Amnesty slams Greek authorities for 'treating migrants as criminals'

By agency reporter
July 27, 2010

The Greek authorities should immediately review their policy of locking up asylum-seekers and irregular migrants, including many unaccompanied children, Amnesty International said in a new report today (27 July).

The report reveals that many are held in poor conditions in border guard stations and immigration detention centres with limited or no access to legal, social and medical aid.

The report's approach is clear from its title, “Greece: Irregular migrants and asylum-seekers routinely detained in substandard conditions”. It reveals that in the vast majority of detention facilities visited by Amnesty International delegates, conditions ranged from inadequate to very poor. Those detained told Amnesty of instances of ill-treatment by coastguards and police.

“Asylum-seekers and irregular migrants are not criminals,” said Nicola Duckworth, Amnesty's Europe and Central Asia Programme Director, “Yet, the Greek authorities treat them as such, disregarding their rights under international law”.

She added, “Currently, migrants are detained as a matter of course, without regard to whether such measure is necessary. Detention of asylum-seekers and migrants on the grounds of their irregular status should always be a measure of last resort.”

Detention prior to deportation can last for up to six months in Greece for asylum-seekers and irregular migrants. Greek law also makes irregular entry into and exit out of the country a criminal offence.

Tens of thousands of irregular migrants and asylum-seekers arrive in Greece each year. The vast majority of asylum-seekers and individuals fleeing war-torn countries reach the country through the Greek-Turkish land and sea borders. They are mostly Afghan, Somali, Palestinian, Iraqi and Eritrean.

“After an often-hazardous journey, migrants end up in detention centres without access to a lawyer, interpreters or social workers,” explained Duckworth, “As a result, their circumstances are not assessed correctly and many in need of international protection may be sent back to the places they have fled, while others may be deprived of appropriate care and support”.

Irregular migrants and asylum-seekers are not informed about the length of their detention or about their future. Amnesty reports that they can be kept for long periods of time in overcrowded facilities with unaccompanied minors being detained among the adults. Those detained have limited access to medical assistance and hygiene products.

Few asylum-seekers are recognised as refugees by the Greek authorities. From the over 30,000 asylum applications examined in 2009, only 36 were granted refugee protection status while 128 were granted subsidiary protection status.

The duration and poor conditions of their detention provoked irregular migrants and asylum-seekers to stage protests in Venna, north-east Greece in February 2010. Likewise, in April 2010, irregular migrants went on hunger strike on the island of Samos to protest against their length of detention.
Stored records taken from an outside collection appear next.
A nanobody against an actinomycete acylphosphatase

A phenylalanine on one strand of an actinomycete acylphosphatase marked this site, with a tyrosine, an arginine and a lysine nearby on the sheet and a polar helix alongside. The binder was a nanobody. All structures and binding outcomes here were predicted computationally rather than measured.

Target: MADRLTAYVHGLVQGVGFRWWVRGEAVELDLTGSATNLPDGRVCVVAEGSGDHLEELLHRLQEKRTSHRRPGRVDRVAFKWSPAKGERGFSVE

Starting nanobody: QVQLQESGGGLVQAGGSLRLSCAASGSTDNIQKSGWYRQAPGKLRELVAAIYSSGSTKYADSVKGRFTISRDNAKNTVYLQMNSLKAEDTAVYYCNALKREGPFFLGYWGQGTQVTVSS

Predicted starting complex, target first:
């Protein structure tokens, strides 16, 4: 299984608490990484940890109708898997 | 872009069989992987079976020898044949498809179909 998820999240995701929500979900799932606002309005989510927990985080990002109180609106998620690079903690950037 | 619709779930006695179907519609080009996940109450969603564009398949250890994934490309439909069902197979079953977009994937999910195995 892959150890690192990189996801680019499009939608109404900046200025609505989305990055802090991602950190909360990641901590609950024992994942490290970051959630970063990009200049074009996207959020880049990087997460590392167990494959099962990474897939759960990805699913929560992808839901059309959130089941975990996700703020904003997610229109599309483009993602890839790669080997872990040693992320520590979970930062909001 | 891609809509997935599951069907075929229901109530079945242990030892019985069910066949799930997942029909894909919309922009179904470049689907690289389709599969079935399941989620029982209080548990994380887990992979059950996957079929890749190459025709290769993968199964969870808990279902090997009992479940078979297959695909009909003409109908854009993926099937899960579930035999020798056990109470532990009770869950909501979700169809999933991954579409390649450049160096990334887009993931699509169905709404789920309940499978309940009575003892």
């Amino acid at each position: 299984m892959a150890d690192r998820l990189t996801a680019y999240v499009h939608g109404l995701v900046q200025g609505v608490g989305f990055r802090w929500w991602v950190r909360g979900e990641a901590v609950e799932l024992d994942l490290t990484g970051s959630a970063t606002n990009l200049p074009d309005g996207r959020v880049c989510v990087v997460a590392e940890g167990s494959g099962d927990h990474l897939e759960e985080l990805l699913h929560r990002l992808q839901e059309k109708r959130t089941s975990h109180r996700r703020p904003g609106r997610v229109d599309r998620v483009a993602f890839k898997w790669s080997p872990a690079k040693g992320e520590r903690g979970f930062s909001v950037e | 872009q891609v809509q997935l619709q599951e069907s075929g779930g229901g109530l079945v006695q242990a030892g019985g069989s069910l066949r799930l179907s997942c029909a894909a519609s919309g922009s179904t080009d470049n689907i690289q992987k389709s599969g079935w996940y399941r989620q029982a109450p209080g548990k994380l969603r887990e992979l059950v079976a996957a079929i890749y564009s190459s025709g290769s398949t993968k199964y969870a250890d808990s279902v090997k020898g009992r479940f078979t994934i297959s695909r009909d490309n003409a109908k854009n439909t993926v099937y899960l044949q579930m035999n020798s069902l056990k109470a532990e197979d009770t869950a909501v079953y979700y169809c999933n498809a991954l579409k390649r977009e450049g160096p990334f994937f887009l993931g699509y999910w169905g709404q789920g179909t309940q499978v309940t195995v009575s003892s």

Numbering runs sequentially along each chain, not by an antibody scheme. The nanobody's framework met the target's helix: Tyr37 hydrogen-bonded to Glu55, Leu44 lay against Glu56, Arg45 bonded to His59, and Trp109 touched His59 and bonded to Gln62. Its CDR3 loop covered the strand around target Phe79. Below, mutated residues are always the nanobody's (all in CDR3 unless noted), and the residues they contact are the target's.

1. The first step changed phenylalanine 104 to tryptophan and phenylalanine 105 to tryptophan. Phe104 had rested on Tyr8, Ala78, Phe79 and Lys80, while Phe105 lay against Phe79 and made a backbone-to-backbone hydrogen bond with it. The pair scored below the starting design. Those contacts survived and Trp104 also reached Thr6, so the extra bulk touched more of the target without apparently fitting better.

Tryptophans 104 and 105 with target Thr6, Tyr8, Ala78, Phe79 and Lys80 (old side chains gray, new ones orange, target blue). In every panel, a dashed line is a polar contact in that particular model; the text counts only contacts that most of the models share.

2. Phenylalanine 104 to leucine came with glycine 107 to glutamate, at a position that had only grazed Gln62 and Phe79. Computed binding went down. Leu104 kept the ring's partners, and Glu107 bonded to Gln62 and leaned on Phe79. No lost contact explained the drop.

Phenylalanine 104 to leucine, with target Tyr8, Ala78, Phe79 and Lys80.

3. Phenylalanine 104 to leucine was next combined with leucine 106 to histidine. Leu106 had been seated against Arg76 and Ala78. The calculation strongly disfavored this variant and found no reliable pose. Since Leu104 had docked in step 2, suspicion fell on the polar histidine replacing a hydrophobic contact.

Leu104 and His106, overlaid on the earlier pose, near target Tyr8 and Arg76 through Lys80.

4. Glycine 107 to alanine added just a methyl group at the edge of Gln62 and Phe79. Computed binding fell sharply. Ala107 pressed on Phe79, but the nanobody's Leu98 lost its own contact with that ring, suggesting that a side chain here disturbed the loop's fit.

Duckworth insisted, “Detention cannot be used as a tool to control migration. The onus is on the authorities to demonstrate in each individual case that such detention is necessary and proportionate to the objective to be achieved and that alternatives will not be effective.”

Amnesty International believes the plans being developed by the Greek authorities to establish screening centres should include alternative approaches, such as those running open or semi-open centres for people arriving in the country. They say the authorities need to ensure that irregular migrants and asylum-seekers arriving at those centres have access to free legal assistance and interpreters in languages they understand, as well as medical assistance.